__Exercise instructions__.
Once you find the line containing "## Asparagine in place of Arg32" in the data below, copy it and each following line exactly, up to and including the line containing "Asparagine in place of Arg32 in", and nothing else.

__Records shown__.
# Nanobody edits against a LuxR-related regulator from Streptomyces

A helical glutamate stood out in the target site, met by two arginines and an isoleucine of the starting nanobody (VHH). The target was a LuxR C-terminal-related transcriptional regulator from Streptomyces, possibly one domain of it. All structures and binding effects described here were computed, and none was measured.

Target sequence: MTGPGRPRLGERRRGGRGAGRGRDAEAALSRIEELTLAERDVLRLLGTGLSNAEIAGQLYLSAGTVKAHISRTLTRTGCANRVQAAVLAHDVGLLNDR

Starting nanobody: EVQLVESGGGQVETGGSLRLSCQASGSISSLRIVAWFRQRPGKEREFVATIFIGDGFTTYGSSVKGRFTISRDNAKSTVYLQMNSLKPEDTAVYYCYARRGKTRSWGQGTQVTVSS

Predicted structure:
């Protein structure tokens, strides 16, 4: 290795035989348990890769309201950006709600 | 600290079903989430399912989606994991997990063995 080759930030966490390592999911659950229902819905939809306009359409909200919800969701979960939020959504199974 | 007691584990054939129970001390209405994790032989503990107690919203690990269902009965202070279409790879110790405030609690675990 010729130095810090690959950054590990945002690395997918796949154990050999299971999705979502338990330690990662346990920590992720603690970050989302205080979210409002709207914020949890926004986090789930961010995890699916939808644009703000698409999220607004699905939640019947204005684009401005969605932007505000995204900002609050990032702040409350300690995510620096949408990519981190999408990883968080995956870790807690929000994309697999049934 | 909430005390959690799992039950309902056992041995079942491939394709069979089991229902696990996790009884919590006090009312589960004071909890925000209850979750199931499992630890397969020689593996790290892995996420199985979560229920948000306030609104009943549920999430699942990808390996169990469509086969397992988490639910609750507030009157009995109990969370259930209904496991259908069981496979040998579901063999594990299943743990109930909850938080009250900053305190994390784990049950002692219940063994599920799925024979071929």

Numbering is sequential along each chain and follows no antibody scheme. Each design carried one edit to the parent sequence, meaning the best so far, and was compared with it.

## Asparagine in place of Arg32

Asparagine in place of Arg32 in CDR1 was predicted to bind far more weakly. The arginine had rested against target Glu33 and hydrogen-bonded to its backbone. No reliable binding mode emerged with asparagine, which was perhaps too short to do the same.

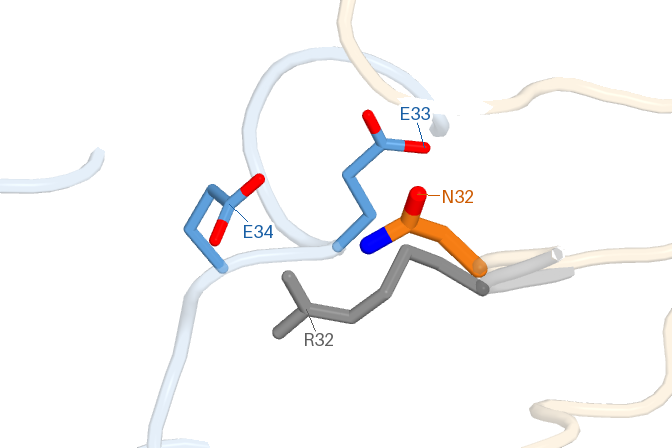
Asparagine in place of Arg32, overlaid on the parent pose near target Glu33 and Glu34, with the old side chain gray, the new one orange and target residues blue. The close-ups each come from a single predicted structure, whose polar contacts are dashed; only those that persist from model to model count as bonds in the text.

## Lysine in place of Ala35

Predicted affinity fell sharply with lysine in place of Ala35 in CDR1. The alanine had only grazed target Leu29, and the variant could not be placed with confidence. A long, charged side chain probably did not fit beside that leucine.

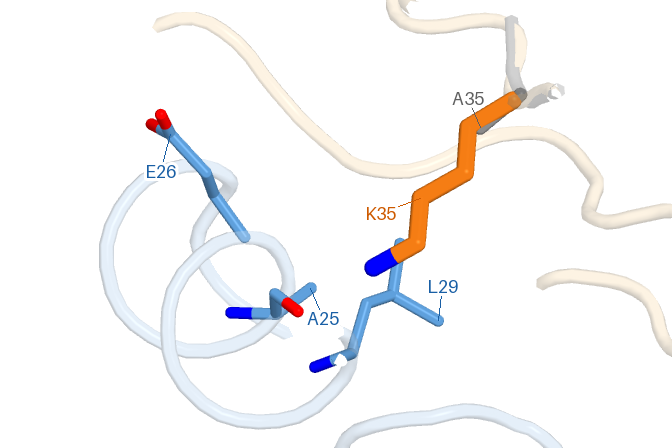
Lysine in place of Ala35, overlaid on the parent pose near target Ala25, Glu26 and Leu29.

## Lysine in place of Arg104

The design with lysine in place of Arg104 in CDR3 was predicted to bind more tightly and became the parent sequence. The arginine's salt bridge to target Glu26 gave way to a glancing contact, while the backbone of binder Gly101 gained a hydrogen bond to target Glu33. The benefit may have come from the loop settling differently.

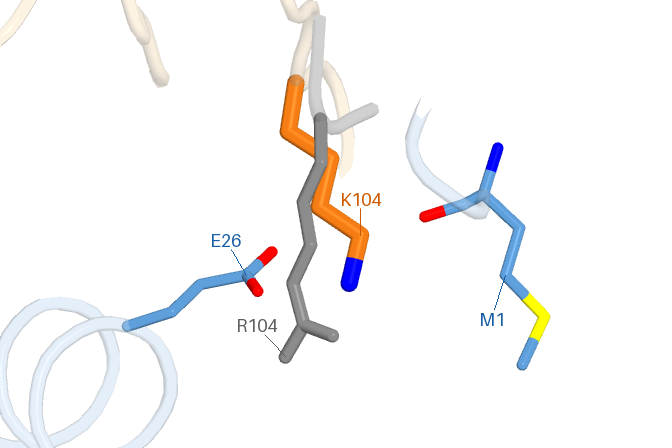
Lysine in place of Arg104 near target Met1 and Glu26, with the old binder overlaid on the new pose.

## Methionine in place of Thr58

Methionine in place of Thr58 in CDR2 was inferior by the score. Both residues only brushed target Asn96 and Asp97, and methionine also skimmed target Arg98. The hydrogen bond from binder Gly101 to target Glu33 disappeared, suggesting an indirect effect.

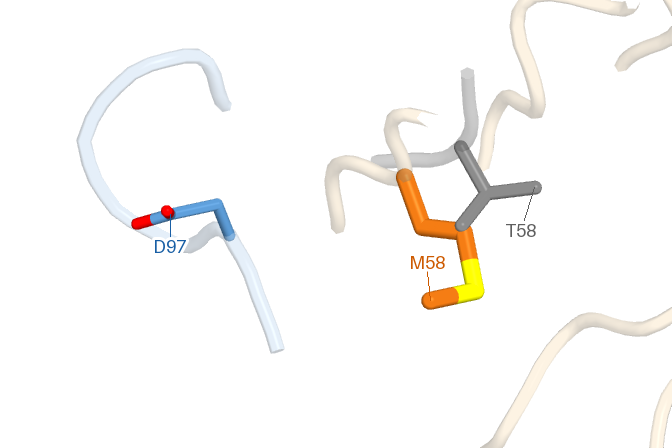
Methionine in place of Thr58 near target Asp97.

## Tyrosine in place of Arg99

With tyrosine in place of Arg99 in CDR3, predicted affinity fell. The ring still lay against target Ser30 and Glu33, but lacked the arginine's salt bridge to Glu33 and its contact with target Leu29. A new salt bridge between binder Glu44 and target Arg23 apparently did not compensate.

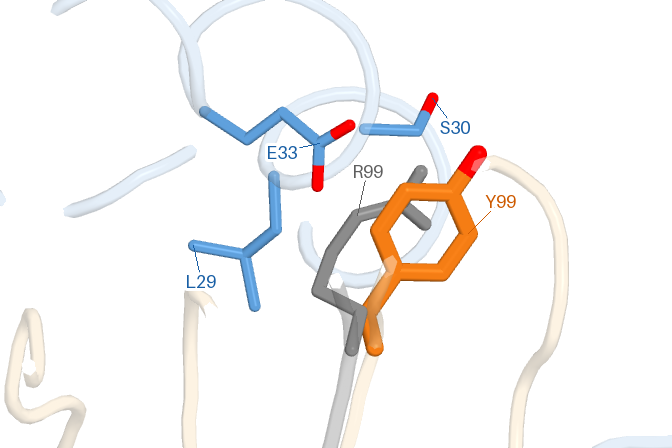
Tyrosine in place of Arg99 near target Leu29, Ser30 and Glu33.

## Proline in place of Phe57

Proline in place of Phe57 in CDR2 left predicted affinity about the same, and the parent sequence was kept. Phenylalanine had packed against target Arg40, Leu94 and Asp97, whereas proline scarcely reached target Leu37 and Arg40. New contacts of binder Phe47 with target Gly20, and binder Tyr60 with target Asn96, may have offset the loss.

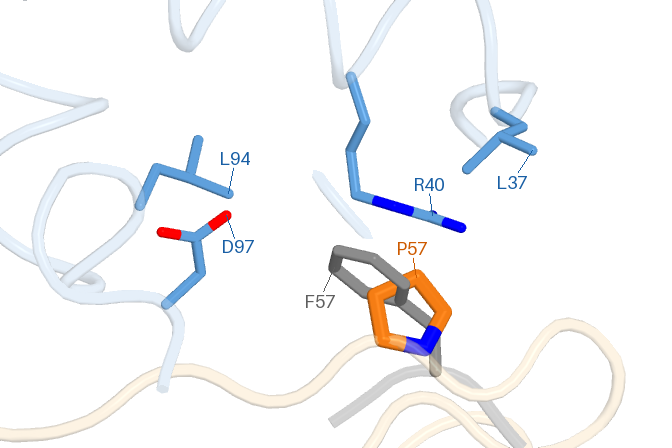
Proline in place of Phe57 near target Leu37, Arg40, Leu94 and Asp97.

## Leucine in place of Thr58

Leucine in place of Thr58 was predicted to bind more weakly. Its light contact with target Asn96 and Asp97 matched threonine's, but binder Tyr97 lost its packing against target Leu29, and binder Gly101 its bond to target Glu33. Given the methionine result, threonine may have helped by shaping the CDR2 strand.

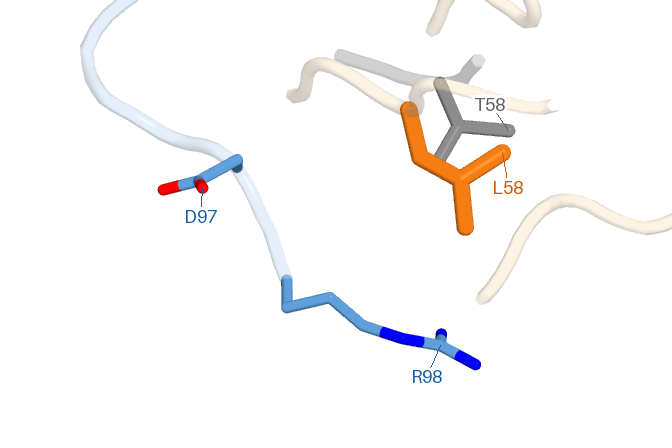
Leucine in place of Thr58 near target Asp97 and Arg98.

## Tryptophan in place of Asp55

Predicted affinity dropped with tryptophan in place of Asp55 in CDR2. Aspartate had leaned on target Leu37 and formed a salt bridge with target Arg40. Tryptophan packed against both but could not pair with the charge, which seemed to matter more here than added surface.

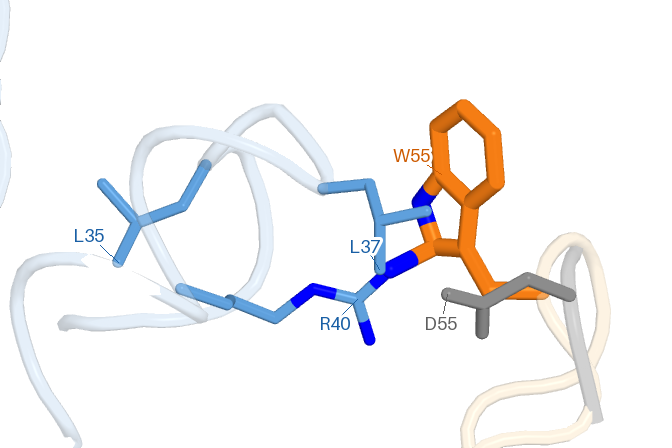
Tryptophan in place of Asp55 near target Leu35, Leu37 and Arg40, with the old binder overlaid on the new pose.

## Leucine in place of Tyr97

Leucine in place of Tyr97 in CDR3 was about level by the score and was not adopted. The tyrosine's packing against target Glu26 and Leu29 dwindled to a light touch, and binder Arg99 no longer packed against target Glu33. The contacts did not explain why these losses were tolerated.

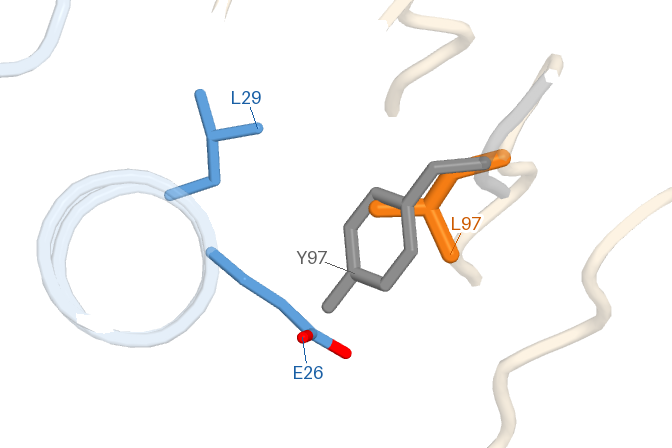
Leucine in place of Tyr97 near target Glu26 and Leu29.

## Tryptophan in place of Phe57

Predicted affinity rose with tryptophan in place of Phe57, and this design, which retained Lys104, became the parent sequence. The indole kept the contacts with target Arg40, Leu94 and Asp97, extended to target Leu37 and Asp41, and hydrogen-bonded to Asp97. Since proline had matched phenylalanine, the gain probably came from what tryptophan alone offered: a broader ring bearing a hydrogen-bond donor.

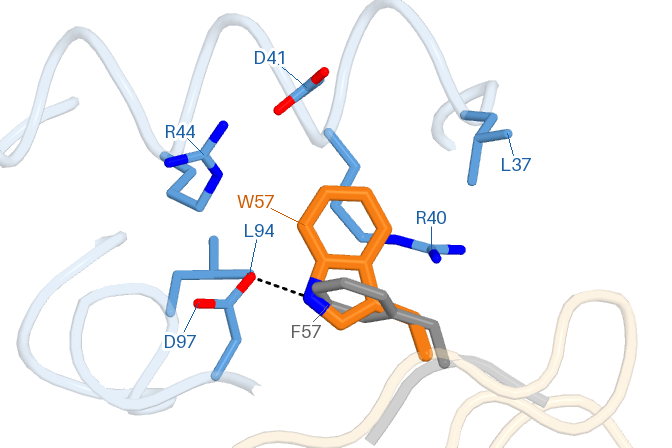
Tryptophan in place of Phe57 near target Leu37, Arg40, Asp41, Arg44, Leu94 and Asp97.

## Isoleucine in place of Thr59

__Exercise solution__.
## Asparagine in place of Arg32

Asparagine in place of Arg32 in CDR1 was predicted to bind far more weakly. The arginine had rested against target Glu33 and hydrogen-bonded to its backbone. No reliable binding mode emerged with asparagine, which was perhaps too short to do the same.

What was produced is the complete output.